Primary Judge’s Reasons
Continuing business relationship issue
The primary judge determined that only two of the impugned payments were an integral part of a continuing business relationship between Gunns and Badenoch under s 588FA(3) of the Act. The remainder of the payments were not considered part of the continuing business relationship, and instead deemed ‘single transactions’, as the parties were ‘looking backwards rather than forwards; looking to the partial payment of the old debt rather than the provision of continuing services’. Ultimately, it was found that a continuing business relationship existed from 17 April 2012 to 30 June 2012.
Peak indebtedness issue
The primary judge, Justice Davie, confirmed that the approach in applying the peak indebtedness rule in Olifent v Australian Wine Industries Pty Ltd (1995) 130 FLR was correct. In Olifent, the court found the nature of the running account defence was the same under s 588FA(3) of the Act (introduced into Corporations Act 1989 (Cth)) as it had been under the prior provisions, which indicated there was no intention to alter the law that the liquidator was free to choose any point during the statutory period, including the point of peak indebtedness, to establish a preferential payment.
The conclusion by the primary judge meant the Liquidators were entitled to nominate any point in the continuing business relationship during the relation back period as the beginning of the ‘single transaction’ as per s 588FA of the Act. The peak of Gunns’ indebtedness to Badenoch nominated by the Liquidators was the period after 31 May 2012.

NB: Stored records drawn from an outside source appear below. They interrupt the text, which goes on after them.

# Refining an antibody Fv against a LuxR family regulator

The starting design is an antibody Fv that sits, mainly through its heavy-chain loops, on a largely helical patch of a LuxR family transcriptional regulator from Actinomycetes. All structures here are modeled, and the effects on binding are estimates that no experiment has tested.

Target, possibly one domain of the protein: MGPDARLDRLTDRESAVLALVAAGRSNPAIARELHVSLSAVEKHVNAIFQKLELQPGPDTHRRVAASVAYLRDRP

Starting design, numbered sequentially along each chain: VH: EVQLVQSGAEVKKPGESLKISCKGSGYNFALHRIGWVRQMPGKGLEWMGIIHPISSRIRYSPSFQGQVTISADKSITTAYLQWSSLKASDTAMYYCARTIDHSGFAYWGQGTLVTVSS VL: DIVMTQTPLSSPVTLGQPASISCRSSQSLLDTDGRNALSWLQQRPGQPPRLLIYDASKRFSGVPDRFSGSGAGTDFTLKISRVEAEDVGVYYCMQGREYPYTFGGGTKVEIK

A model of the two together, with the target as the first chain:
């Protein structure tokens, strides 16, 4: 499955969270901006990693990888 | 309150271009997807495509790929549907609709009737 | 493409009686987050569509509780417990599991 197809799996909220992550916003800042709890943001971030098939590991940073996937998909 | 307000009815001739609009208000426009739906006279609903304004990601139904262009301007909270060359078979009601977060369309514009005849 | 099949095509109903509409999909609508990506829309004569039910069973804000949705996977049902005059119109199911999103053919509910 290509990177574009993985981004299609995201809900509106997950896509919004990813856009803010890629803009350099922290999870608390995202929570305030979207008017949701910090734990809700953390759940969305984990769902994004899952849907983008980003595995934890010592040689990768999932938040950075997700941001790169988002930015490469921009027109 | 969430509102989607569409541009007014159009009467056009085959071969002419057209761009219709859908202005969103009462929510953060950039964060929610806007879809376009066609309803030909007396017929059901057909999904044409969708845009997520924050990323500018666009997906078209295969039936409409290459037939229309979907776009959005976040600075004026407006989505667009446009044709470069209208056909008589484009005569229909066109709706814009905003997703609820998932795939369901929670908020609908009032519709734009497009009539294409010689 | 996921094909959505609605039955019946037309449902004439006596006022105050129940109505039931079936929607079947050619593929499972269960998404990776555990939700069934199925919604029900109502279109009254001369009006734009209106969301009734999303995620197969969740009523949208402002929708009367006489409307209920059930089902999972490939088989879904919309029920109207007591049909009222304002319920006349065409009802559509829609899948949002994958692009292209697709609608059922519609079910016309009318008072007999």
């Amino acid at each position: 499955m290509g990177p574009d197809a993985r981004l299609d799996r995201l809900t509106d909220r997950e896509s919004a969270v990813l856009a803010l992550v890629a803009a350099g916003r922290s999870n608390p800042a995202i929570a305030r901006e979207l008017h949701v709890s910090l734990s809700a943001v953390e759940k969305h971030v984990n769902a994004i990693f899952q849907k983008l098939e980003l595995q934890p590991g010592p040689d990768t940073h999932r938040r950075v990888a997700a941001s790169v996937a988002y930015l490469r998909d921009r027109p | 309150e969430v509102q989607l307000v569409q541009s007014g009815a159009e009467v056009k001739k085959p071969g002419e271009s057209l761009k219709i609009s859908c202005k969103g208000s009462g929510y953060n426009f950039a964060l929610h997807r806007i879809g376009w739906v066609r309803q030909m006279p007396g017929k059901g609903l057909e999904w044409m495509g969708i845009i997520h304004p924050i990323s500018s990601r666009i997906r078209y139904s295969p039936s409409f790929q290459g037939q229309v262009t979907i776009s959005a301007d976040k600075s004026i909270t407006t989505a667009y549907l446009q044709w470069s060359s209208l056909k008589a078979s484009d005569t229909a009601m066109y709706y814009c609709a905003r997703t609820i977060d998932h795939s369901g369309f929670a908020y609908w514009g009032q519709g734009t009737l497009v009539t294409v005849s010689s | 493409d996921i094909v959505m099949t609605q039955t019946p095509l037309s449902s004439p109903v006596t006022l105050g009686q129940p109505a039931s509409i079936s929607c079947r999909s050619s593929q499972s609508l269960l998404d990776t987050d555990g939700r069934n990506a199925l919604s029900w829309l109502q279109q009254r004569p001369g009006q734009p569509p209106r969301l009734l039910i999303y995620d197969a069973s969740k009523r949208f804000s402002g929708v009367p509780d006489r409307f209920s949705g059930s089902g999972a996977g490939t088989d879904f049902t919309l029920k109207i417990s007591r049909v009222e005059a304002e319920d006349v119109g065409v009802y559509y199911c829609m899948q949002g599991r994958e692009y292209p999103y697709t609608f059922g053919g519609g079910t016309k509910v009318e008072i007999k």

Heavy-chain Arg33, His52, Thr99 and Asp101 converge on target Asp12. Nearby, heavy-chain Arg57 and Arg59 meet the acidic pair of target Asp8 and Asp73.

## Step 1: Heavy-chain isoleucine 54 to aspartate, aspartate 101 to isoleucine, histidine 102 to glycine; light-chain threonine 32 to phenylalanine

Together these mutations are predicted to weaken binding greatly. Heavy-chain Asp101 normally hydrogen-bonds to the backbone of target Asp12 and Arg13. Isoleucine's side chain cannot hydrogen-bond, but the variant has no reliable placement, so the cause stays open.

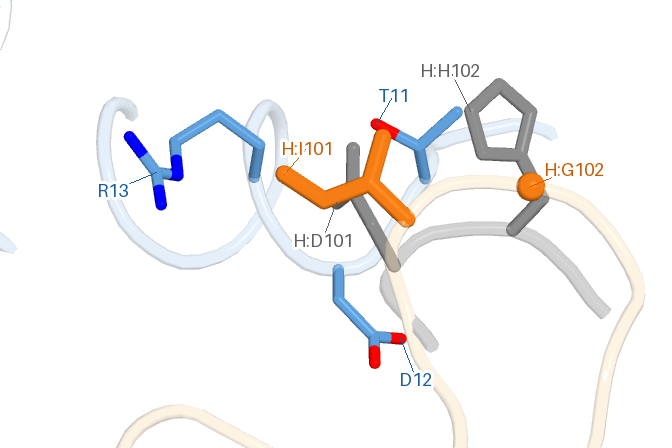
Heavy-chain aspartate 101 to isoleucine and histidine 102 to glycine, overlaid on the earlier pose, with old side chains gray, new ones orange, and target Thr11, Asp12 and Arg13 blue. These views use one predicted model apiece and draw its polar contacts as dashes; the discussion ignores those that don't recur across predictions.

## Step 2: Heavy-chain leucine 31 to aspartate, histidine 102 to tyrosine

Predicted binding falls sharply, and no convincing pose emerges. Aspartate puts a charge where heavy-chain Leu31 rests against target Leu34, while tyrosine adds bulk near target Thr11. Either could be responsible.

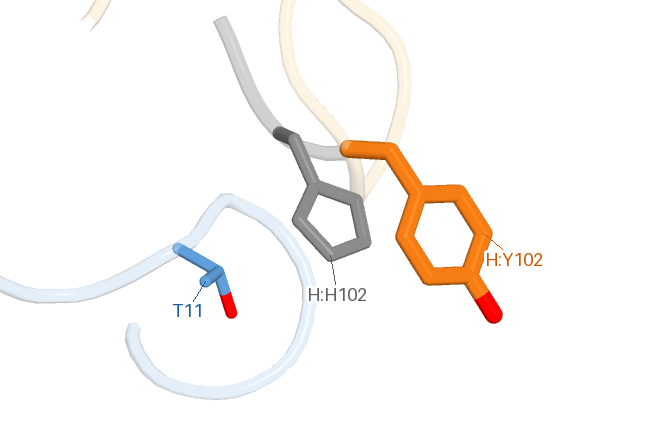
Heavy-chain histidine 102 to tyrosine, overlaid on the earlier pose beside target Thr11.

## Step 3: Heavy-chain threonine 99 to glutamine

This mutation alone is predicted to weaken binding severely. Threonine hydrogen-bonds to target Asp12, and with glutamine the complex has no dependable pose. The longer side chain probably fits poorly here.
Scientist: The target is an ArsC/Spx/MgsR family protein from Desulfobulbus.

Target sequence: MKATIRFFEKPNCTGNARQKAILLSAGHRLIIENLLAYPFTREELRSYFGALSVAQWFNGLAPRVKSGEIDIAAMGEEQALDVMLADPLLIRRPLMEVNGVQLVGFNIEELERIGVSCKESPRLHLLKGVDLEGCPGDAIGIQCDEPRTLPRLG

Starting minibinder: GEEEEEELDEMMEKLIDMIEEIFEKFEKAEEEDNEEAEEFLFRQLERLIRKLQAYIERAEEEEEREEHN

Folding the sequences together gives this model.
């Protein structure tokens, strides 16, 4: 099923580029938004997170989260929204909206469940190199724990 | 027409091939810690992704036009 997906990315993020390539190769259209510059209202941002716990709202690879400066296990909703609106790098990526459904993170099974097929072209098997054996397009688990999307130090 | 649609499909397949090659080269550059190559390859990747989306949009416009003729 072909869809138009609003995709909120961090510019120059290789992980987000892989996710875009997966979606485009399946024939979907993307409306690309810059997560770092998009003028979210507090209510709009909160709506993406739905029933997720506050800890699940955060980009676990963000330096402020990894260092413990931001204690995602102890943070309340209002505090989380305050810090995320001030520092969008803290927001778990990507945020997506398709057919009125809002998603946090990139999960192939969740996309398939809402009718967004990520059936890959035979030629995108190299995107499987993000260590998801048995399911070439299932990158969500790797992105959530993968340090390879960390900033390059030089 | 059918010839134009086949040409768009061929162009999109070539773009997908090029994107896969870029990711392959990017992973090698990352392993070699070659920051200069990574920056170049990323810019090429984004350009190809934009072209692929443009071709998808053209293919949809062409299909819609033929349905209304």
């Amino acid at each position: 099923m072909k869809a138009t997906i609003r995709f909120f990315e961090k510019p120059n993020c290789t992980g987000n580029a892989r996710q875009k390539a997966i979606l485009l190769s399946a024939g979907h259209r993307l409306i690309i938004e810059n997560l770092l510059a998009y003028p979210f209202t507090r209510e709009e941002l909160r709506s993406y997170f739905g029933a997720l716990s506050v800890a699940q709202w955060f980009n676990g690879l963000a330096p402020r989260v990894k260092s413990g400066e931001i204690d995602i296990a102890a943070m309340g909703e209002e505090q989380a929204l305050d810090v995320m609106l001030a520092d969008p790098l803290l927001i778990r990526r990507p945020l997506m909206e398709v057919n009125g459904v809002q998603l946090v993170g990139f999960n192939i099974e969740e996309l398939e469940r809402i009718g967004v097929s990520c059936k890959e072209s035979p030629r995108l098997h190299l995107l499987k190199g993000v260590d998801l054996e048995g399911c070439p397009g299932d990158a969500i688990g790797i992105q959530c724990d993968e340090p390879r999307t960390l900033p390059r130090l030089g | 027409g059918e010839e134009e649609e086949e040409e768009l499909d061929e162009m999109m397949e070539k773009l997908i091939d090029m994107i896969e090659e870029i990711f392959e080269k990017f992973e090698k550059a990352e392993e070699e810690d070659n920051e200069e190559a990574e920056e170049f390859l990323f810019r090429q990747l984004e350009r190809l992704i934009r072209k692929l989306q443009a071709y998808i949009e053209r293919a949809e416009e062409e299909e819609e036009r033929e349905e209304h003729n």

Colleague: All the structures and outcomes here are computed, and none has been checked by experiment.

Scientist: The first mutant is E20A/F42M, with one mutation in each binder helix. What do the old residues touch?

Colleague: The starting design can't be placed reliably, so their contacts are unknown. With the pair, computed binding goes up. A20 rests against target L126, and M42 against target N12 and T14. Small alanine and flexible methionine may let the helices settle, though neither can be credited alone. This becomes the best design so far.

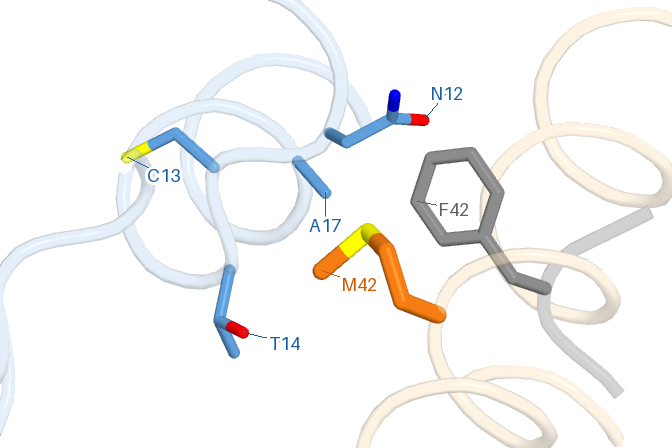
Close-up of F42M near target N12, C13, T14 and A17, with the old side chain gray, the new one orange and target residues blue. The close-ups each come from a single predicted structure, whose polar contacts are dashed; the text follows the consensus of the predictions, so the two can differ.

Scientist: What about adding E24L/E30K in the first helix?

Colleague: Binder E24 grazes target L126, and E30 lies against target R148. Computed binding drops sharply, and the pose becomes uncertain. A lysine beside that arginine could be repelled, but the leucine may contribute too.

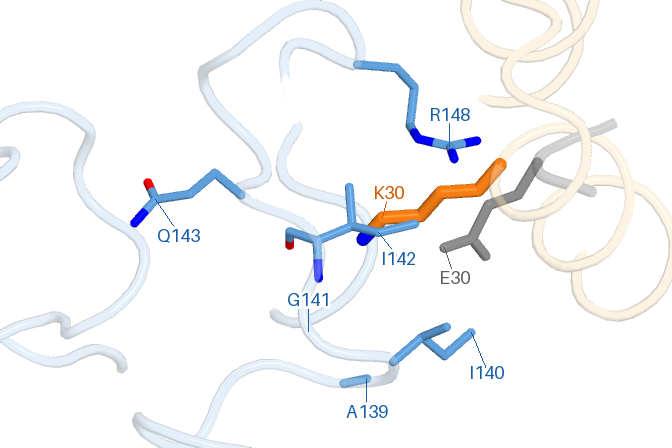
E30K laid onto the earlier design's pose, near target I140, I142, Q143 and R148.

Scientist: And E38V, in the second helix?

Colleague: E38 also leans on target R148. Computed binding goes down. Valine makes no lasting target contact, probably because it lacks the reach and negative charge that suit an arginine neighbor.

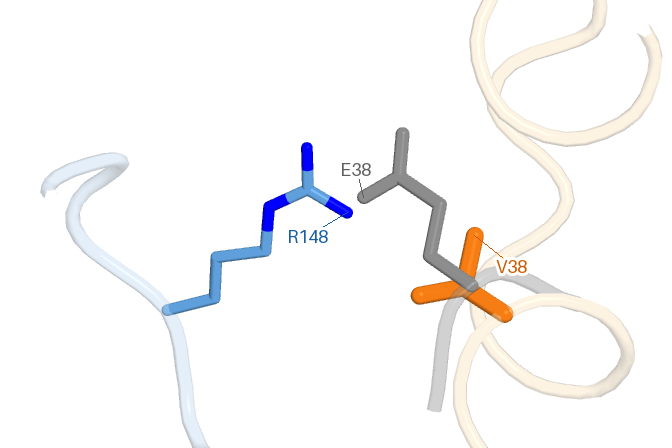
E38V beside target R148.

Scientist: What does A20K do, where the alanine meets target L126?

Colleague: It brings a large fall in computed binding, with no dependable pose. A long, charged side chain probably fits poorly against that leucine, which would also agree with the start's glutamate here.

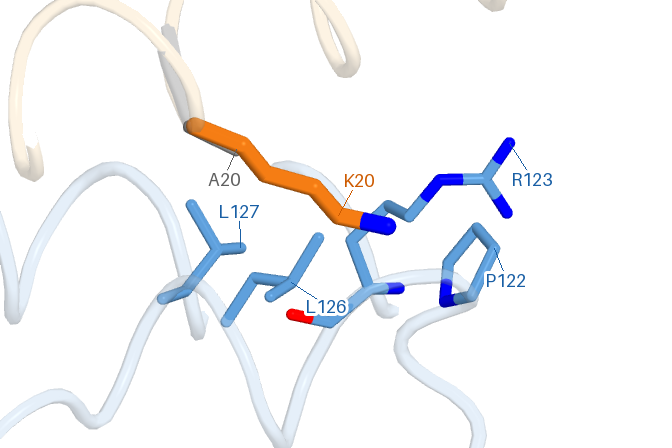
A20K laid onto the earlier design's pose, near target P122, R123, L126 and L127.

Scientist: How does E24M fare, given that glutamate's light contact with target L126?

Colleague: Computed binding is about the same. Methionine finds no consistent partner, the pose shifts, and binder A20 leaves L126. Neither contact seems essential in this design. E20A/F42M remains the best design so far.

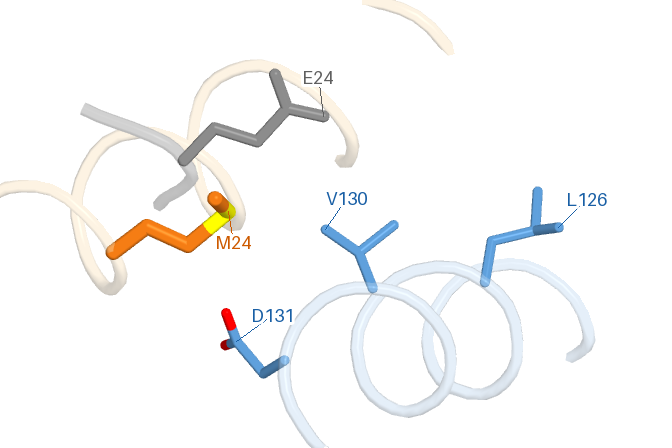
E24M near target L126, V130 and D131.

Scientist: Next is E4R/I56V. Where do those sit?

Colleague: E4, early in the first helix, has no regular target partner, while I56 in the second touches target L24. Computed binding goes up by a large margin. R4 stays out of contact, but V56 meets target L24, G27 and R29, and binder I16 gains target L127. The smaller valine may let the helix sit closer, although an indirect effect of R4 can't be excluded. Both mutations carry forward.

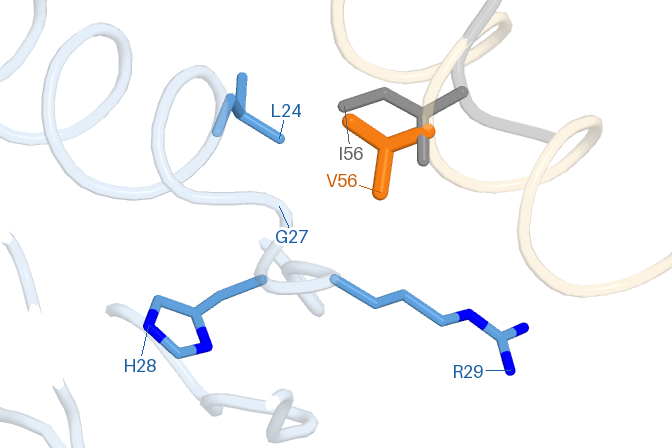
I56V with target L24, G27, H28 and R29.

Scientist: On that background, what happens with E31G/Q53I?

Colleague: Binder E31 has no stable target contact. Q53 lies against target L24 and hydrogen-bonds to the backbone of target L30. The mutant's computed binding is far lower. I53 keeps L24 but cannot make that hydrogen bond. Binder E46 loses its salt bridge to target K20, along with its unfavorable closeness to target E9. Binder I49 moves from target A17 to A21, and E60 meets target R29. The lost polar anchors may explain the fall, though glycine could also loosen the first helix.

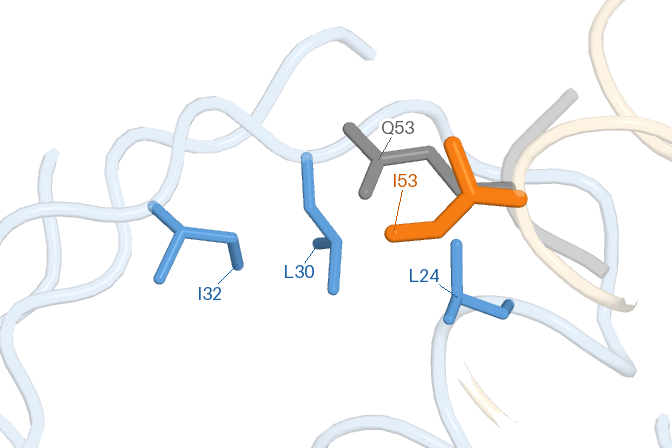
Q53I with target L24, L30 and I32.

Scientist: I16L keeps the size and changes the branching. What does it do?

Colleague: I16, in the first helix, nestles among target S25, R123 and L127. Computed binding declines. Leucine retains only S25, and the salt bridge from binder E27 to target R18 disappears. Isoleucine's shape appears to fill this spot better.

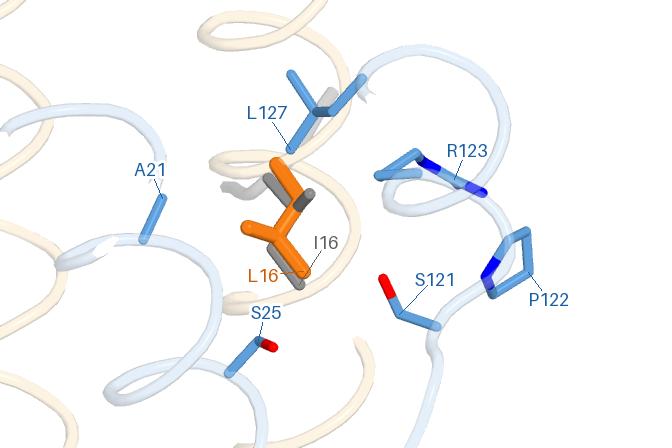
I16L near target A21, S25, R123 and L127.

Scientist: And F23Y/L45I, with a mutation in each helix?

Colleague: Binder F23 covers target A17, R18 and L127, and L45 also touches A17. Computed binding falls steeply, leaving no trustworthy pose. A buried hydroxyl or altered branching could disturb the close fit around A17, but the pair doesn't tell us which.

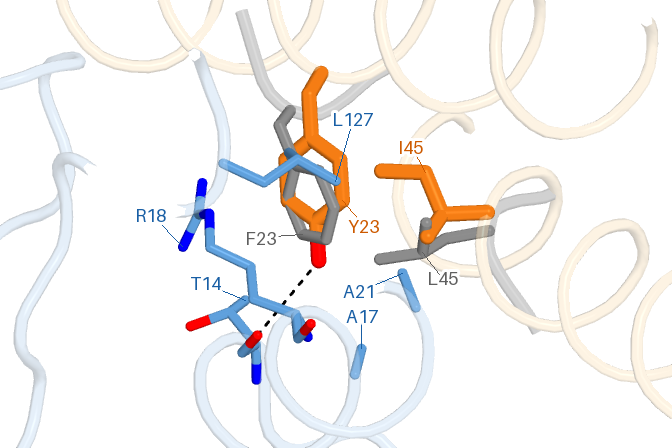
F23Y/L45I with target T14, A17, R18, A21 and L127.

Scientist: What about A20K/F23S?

In so finding, Her Honour expressly rejected the position adopted by the New Zealand Court of Appeal in Timberworld Limited v Levin  NZCA 111;  3 NZLR 365, which had found that the peak indebtedness rule should not be adopted in New Zealand and was not a part of the law of that country in respect of its equivalent to the unfair preference provisions.
Good faith defence
In considering whether Badenoch had established a good faith defence under s 588FG(2) in respect of any of the payments, the primary judge accepted that Badenoch acted in good faith and provided valuable consideration under each transaction by providing logging and transport services up until the relation-back day. However, the primary judge also found that there were reasonable grounds for Badenoch to suspect that Gunns were or would become insolvent, and that a reasonable person in their circumstances would have had grounds for suspecting insolvency from March 2012. This meant the good faith defence was not applicable.
Availability of set-off
The primary judge held that at the time of each impugned payment, Badenoch had notice of facts that ‘were more than sufficient’ to disclose that Gunns and Auspine were not able to pay their outstanding debts, which meant that a set-off under s 553C of the Act was not available to Badenoch.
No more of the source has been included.